The beanSTOCKd Project

CLUELESS: Granola:Green::90s:Today by beanstockd
August 8, 2007, 8:00 pm
Filed under: Cher Horowitz, Orlando Bloom, Paul Rudd

(Aren’t analogies just precious?)

Remember how 12 years ago Cher Horowitz, my then idol, said to her step-brother Josh, my then secret lover, “Hey granola breath, you’ve got something on your chin.” And that something turned out to be a bizarre coffee shop goatee that was at the same time unattractive and laughable?

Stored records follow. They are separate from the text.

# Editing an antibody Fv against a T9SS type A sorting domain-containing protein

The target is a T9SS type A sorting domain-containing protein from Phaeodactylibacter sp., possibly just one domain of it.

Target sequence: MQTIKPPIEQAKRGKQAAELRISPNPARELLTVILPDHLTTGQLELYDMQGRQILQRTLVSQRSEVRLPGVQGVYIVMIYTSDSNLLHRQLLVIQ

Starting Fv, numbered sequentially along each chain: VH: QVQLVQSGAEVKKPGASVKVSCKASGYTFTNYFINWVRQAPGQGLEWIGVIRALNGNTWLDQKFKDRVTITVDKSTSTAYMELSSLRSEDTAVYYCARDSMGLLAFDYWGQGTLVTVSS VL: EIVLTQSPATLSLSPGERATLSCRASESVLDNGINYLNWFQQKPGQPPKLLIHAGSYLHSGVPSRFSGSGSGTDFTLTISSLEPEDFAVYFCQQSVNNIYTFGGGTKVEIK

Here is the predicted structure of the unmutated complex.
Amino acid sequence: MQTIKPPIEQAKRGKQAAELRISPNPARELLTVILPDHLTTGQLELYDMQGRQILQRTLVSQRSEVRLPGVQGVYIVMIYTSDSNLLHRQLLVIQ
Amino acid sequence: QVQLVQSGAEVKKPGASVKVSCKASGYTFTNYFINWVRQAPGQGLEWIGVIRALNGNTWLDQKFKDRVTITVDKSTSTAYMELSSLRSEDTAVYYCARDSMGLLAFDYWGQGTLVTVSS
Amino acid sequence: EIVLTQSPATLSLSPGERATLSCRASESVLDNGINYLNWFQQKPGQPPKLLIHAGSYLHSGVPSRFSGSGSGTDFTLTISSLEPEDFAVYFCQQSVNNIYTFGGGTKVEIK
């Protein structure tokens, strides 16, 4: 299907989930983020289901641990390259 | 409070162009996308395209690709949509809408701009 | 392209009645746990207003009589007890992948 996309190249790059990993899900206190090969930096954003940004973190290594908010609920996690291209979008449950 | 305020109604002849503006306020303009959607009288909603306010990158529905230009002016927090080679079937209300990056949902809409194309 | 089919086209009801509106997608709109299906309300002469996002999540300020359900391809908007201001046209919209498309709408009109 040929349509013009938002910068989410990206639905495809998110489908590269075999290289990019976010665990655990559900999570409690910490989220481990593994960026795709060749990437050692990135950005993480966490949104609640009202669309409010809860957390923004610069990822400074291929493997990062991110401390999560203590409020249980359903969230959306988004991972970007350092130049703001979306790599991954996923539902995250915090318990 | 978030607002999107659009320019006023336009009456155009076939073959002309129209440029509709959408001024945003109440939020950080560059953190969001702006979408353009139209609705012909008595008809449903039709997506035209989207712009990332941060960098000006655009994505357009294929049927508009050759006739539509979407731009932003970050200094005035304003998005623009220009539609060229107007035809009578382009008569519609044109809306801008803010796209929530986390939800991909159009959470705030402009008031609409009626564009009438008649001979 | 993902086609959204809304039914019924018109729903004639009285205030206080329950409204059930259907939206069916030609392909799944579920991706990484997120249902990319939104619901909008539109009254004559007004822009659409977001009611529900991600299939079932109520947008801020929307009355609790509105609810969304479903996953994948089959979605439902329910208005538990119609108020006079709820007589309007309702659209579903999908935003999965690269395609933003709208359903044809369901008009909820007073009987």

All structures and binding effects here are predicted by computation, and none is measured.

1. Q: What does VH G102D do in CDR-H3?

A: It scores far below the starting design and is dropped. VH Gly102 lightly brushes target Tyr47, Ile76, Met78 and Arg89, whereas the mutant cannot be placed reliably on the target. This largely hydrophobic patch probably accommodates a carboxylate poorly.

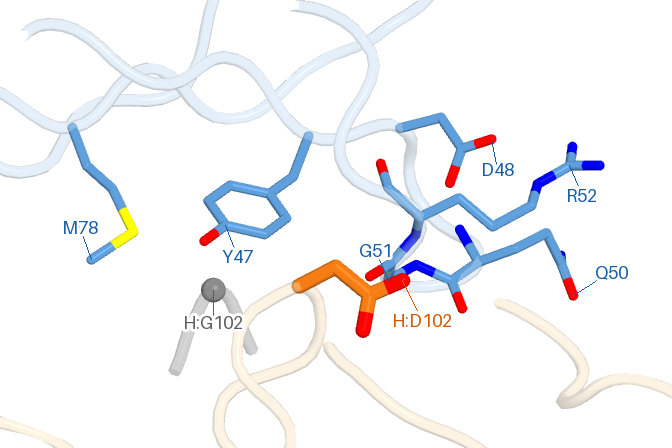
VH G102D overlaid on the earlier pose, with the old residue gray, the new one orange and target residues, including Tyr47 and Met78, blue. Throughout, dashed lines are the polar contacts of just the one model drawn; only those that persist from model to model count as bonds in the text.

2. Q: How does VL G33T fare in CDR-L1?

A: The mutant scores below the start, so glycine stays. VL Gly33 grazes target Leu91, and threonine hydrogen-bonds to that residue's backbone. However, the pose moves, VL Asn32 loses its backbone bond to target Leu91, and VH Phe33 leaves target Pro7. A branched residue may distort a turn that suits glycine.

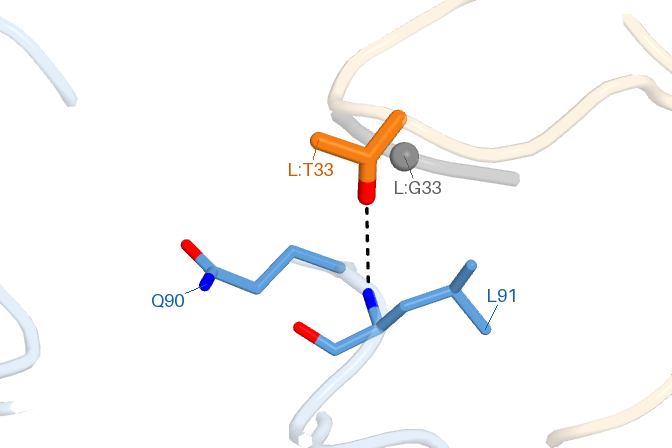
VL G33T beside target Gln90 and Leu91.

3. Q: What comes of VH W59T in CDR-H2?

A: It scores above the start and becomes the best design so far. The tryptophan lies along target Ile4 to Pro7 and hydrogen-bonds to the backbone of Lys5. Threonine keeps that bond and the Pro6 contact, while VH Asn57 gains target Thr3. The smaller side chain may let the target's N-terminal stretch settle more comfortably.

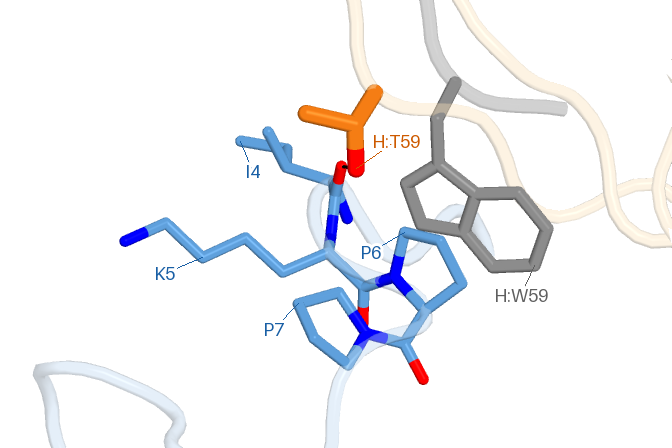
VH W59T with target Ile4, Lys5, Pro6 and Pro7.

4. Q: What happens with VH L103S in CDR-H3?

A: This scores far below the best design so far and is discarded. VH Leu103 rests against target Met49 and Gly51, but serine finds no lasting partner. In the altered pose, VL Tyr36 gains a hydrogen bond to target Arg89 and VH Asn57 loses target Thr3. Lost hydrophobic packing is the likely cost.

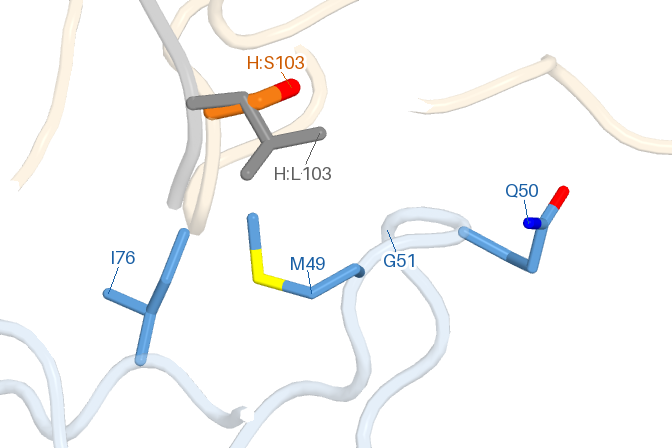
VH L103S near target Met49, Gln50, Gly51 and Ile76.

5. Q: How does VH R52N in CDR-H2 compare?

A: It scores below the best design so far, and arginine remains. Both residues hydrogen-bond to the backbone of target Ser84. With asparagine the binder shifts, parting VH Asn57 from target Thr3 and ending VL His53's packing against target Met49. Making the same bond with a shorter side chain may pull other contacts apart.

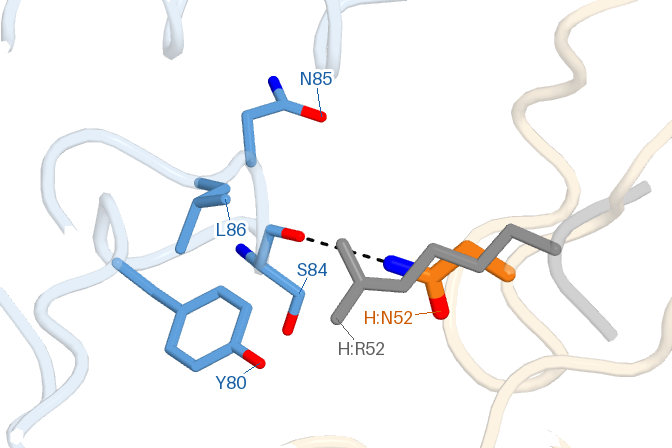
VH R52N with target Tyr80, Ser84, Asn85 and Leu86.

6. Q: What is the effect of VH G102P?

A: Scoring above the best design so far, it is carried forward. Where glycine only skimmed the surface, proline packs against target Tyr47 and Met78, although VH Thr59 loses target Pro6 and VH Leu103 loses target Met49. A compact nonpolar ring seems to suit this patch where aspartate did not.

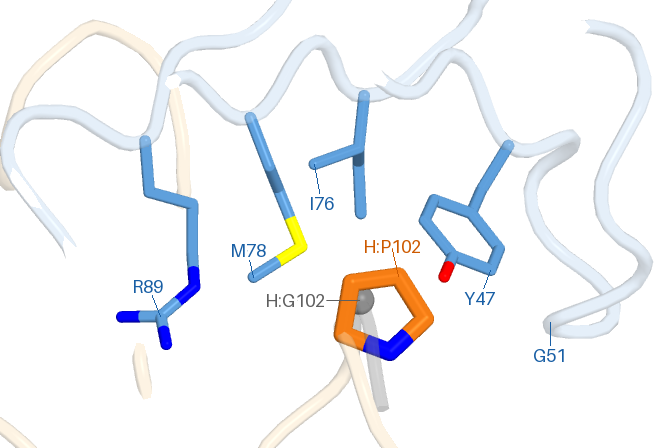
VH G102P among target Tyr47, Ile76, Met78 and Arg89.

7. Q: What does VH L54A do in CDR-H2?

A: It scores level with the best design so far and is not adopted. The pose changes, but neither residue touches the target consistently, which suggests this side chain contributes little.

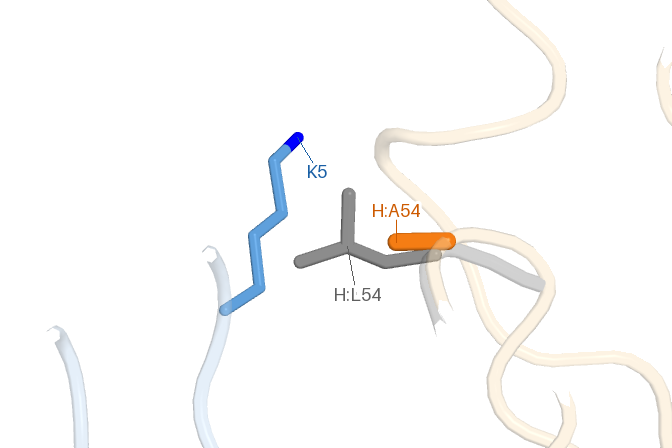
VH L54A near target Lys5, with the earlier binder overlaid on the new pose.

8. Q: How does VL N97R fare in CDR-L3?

Flanel-clad Josh, though secretly hot, was everything that sucked in the 90s: smart, witty, into saving the planet, etc. He was also wicked granola: poorly dressed, poorly groomed, and living to attend rallies and jam to the Dave Matthews Band. Back then, environmentalism was laaammee, and was a clear sign that you were way out of touch with anything remotely cool.

My, how times have changed.

Nowadays granola is no longer a term used to describe the vegan in ill-fitting overalls playing frisbee in the quad, rather it is a fiber-rich cereal made of wild oats usually prescribed by doctors to patients who suffer from chronic constipation. Granola is way 90s, and so is the belief that being an environmental activist while sporting unconventional facial hair is something to be laughed at.

In modern times, people like Orlando Bloom can saunter down the red carpet proudly bearing a bizarre 70s era porno moustache, and still be considered one of the trendiest, most attractive gentlemen in Hollywood. Not only is odd grooming (or lack of it) in, but being whole-heartedly devoted to saving our planet, like Orlando Bloom, is currently very sexy.

Young Orly is building a new house, and it’s going to be as green as possible. According to the studlet, “It’s got solar panels on the roof, energy efficient light bulbs — newer technology basically that is environmentally friendly.” Love it. I wonder what the bed’ll be like?


Separated by a decade and a pornstache

another morsel of clueless geniosity:

Josh: ‘We may get Marky Mark to plant a celebrity tree’
Cher: ‘Oh how fabulous, Marky Mark taking time out of his busy pants-dropping schedule to plant a tree? Why don’t you just hire a gardener?’